That's a bit of a complicated question, actually. Let's start with a definition of dehydration. The term is a bit nebulous. In it's simplest use, dehydration is the loss of total body water without loss of sodium, such as you might get with a condition like Diabetes Insipidus. However, I think often the term is used to describe a hypotonic loss of fluid, meaning a greater loss of total body water than total body sodium, this can occur with excessive sweating, infant diarrhea, or osmotic diuresis. Although they are similar states, it's a bit important to distinguish the two the latter state is more severe, leading to signs and symptoms of volume depletion and ultimately to hypovolemic shock (loss of TBNa is always going to give you signs of volume depletion, period).
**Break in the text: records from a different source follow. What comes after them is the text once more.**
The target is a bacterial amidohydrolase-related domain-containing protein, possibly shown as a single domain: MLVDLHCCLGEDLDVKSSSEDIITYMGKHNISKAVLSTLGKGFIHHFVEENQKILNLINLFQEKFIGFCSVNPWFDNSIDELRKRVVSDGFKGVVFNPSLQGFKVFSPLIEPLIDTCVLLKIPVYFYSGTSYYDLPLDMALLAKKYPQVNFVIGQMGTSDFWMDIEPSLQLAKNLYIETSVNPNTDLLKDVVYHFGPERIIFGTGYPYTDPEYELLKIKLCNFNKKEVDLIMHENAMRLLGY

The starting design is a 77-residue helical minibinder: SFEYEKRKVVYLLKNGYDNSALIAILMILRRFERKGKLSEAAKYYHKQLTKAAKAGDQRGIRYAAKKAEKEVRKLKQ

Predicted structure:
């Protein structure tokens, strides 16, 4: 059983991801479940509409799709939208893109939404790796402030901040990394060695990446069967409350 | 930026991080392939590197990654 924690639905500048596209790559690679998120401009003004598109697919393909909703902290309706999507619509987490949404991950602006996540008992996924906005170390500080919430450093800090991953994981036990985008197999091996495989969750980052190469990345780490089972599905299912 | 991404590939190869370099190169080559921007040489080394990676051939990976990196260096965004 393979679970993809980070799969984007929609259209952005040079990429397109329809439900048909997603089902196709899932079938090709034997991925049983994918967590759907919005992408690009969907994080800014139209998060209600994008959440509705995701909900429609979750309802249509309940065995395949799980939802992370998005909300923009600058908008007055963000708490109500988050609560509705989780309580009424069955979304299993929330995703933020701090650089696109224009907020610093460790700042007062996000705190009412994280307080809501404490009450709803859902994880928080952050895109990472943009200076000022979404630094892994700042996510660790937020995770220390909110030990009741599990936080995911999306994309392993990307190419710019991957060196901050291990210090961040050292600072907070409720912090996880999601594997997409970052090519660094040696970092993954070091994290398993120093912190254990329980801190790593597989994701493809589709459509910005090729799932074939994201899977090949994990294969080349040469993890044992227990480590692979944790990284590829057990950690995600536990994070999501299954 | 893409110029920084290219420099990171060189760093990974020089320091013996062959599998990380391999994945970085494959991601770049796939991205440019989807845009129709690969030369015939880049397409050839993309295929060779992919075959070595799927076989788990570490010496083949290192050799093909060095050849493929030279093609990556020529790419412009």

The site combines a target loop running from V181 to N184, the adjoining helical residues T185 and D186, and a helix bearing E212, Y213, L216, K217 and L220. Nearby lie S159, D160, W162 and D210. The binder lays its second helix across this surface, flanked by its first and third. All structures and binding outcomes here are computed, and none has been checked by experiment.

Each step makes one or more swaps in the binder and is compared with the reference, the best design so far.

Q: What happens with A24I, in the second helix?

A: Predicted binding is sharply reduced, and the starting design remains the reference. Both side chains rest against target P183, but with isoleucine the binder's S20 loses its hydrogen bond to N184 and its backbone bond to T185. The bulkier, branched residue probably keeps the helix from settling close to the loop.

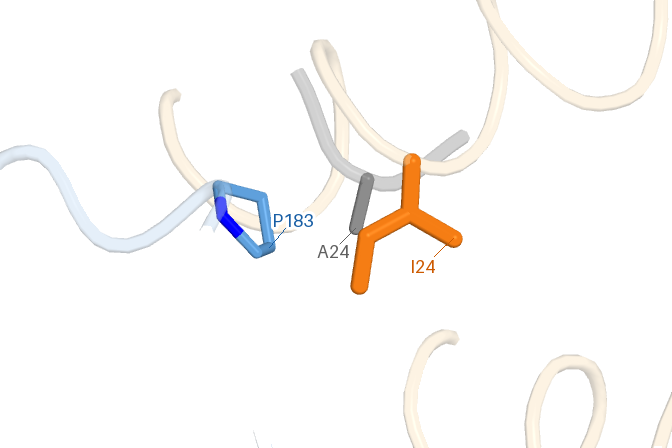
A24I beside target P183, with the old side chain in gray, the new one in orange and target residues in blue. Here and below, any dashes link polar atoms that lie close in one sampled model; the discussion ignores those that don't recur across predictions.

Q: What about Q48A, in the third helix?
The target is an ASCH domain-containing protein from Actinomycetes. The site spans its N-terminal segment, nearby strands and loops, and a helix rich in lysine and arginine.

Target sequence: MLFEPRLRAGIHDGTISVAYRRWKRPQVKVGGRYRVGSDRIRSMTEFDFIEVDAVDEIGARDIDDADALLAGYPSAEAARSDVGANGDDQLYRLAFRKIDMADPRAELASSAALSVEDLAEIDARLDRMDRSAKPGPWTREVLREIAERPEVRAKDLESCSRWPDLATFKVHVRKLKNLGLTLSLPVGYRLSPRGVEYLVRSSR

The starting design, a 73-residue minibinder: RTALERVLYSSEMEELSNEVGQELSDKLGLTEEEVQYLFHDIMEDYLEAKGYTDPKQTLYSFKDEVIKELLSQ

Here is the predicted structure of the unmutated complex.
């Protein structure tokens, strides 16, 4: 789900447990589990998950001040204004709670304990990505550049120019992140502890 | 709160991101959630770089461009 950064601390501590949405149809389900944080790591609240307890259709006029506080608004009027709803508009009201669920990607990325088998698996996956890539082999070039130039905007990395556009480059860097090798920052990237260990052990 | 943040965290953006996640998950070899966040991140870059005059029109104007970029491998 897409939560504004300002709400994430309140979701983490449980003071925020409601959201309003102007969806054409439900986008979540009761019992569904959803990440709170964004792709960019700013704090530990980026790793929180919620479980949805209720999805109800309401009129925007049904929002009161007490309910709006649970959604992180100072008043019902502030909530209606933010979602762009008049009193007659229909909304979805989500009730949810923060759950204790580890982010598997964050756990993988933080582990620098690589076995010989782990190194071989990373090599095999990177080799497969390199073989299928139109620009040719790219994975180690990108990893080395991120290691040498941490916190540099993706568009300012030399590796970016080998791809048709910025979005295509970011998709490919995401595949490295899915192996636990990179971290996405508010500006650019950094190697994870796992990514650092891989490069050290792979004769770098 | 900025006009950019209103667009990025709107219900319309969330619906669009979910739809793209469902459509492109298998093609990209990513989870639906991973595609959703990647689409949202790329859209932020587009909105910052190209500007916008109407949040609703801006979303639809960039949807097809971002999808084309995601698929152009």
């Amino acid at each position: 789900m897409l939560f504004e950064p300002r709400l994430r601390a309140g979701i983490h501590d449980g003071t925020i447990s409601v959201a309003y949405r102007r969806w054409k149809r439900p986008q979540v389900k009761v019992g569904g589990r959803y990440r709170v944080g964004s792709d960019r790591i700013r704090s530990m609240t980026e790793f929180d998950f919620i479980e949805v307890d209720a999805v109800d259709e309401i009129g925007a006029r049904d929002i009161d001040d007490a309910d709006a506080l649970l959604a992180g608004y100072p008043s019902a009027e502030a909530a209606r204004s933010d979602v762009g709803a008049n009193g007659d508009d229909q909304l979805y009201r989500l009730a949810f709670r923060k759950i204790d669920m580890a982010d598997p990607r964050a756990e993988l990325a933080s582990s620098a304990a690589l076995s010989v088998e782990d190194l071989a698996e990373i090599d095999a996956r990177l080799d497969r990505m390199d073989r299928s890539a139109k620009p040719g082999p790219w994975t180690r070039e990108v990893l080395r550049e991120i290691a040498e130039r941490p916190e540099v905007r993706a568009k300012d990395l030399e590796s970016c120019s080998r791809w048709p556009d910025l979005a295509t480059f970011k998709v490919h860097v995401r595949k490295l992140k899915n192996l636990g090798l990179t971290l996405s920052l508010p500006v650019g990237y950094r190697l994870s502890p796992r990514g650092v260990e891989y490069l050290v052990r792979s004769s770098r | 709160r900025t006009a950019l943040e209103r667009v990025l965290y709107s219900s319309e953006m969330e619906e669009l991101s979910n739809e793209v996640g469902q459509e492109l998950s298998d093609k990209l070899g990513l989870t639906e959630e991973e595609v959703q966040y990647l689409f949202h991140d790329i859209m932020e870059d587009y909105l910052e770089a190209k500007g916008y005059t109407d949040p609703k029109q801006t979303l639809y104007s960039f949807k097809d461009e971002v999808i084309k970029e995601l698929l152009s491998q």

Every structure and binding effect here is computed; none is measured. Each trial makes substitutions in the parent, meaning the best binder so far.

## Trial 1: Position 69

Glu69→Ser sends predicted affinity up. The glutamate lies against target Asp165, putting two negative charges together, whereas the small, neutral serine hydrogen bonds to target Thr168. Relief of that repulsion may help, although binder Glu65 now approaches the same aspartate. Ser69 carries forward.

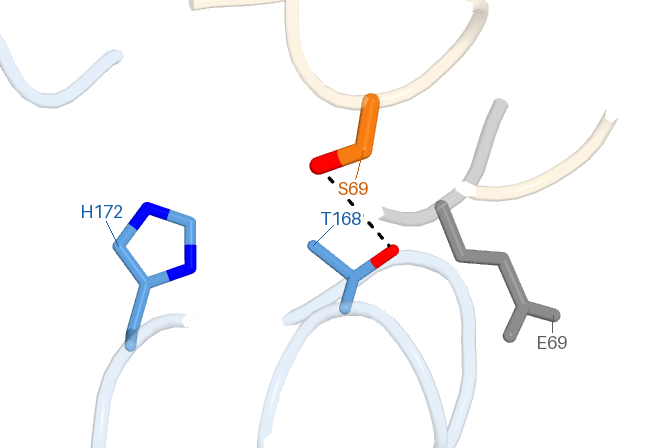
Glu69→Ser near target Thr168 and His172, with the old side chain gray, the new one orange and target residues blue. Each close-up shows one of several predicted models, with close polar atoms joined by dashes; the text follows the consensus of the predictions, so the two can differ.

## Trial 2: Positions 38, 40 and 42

That said, both are going to result in a high serum sodium (hypernatremia), which is the primary determinant for your plasma osmolality. Thus, you would expect your POsm to go up. Let's take the more likely case here and say it was a really hot day and you were running a marathon without adequate water intake. You are sweating excessively. When you sweat, you lose a hypotonic solution, meaning you lose more water than salt. Both your TBW and your TBNa would go down, but your TBW would go down more, making you appear hypernatremic. Since your TBNa went down, too, you are going to be volume-depleted as well. So, to summarize, you have an increased POsm and you are hypovolemic. Your brain releases ADH in response to the increase in plasma osmolality, causing increase free water reabsorption in your collecting ducts, concentrating your urine. This will normalize your plasma osmolality and prevent further loss of water, but it cannot fully address your hypovolemia (volume depletion). Luckily, you have sensitive baroreceptors which will detect the decrease in fluid volume. Your sympathetic nervous system responds and you are going to have an increase in heart rate, cardiac contractility, vasoconstriction of your peripheral resistance arterioles, and the activation of the Renin-Angiotensin-Aldosterone System (RAAS). If you are hypovolemic enough, your kidney is going to sense the decrease in CO, which further activates your RAAS because of the decreased renal blood flow to your afferent artery. So, renin converts angiotensinogen to AT-1 and ACE in your lung is going to convert AT-I to AT-II. AT-II vasoconstricts your arterioles and, in your zona glomerulosa of your adrenals, stimulates the conversion of corticosterone to aldosterone, by acting on 18-hydroxylase. Aldosterone will act on your Na-K channels in the late distal tubule and collecting duct to absorb reabsorb Na (which brings water along with it). Aldosterone will reabsorb roughly isotonic fluid back into your system. The combined effect of ADH and aldosterone results in reabsorption of roughly hypotonic fluid back into your system to fix your hypotonic fluid loss. AT-II is also going to stimulate thirst and make you want to drink (hopefully with glucose/water solution) and increase water reabsorption in your gut. Therefore, I think the answer to your question is that you would need the actions of both hormones to address your "dehydration."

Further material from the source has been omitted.